I'm not old. Or, at least, I don't think I am. Yet, when I started hearing the word "hipster" stuck on me about two years ago, I will admit to being confounded. That is until I found out what the word hipster meant.
Somewhere in my college years, when I had little to no real access to the internet, news, and most other forms of information dissemination, I had accidentally ebayed and dressed myself into a movement. My glasses are 1970's chic, as are most of my clothes. I love old things (you might have noticed when I dedicated two posts to typewriters) and, in fact, see these vintage pieces of tech as superior to the delicate, finicky, and O so willing to be outmoded devices we have today.
I, however, am not a hipster.
A hipster--as I have come to learn--needs to go into this gig with an almost ludicrous amount of self-awareness. A hipster says, "Man, the 70's seemed like such a cooler time to be in, therefore I shall replicate it." Hipsters buy typewriters to be noticed--one internet blurb said it all. And hipsters do this knowing full well just how--well, I am hesitant to say--silly? or maybe just preposterous the endeavor is.

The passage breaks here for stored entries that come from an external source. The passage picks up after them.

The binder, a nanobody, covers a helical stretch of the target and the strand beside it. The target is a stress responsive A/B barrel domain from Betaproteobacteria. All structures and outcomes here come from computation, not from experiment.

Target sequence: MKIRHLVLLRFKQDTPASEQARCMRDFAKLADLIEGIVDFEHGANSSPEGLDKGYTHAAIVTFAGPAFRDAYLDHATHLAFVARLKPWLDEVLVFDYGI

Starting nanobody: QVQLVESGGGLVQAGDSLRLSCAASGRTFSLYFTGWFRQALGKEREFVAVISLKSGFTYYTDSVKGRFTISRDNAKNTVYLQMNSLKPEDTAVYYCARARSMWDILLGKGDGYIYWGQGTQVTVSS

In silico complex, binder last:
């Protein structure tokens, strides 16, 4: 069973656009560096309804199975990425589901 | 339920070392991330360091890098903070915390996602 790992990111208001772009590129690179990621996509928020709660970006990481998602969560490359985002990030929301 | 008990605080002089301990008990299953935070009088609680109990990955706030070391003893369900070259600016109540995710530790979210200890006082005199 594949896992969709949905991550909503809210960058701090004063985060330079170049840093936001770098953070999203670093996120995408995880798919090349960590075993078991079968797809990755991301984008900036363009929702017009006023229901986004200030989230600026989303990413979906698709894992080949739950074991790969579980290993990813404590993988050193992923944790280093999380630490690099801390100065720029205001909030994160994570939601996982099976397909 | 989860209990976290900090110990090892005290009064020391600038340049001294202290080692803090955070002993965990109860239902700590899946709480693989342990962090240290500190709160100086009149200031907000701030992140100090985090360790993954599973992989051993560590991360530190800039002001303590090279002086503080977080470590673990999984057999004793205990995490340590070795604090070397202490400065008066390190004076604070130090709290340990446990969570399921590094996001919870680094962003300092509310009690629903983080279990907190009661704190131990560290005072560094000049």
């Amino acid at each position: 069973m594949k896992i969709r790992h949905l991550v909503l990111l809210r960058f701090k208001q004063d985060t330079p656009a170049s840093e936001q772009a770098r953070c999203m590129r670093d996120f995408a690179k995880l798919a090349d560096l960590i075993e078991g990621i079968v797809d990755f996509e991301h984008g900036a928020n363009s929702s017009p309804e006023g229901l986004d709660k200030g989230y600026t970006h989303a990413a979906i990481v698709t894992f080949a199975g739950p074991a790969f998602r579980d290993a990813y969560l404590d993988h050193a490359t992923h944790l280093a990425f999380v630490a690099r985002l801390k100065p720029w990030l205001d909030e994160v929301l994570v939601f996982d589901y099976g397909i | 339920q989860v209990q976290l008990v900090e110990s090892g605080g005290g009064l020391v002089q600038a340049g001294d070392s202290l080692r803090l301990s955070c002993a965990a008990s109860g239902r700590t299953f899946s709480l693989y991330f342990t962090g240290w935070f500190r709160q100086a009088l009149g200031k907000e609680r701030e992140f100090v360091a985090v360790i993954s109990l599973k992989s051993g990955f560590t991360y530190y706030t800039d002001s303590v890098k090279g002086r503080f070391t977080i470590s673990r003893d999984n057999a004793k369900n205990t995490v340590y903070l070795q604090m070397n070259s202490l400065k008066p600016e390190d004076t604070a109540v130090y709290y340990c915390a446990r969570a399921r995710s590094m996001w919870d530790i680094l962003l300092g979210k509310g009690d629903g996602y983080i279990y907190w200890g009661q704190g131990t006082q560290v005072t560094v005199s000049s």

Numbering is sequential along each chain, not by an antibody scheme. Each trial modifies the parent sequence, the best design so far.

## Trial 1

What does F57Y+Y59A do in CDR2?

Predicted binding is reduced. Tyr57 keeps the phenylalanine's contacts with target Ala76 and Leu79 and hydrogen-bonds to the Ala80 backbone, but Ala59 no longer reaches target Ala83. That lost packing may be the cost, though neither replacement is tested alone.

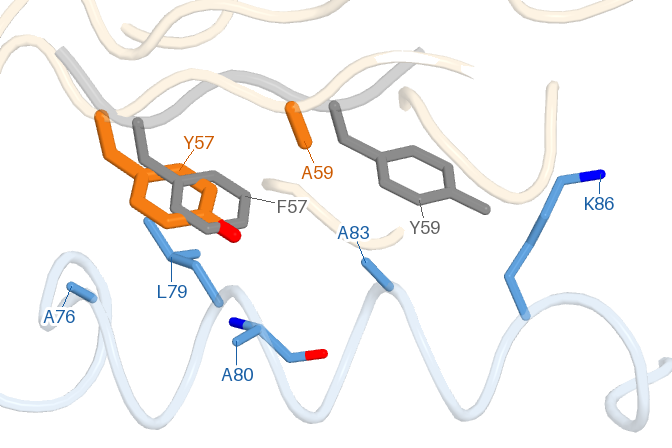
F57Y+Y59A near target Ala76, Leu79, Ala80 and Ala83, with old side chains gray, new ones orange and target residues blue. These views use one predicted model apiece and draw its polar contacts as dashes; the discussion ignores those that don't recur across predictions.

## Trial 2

Me? I just fell into it. I found a typewriter at a resale shop, and said, "How cool! I want another." And a collector was born. My clothes were bought for me by others--Christmas gifts, birthdays, etc--and it was them saying, "You would look so good in this." And my glasses? That is the best story of all. They were put on my face by a pregnant woman working at the clinic. "I," she said, "have only sold maybe one pair of these. You have the face for them." Reluctantly, I bought them; you don't say know to pregnant girls. That's just a rule of life.
"So what?" you say. "You're still a hipster."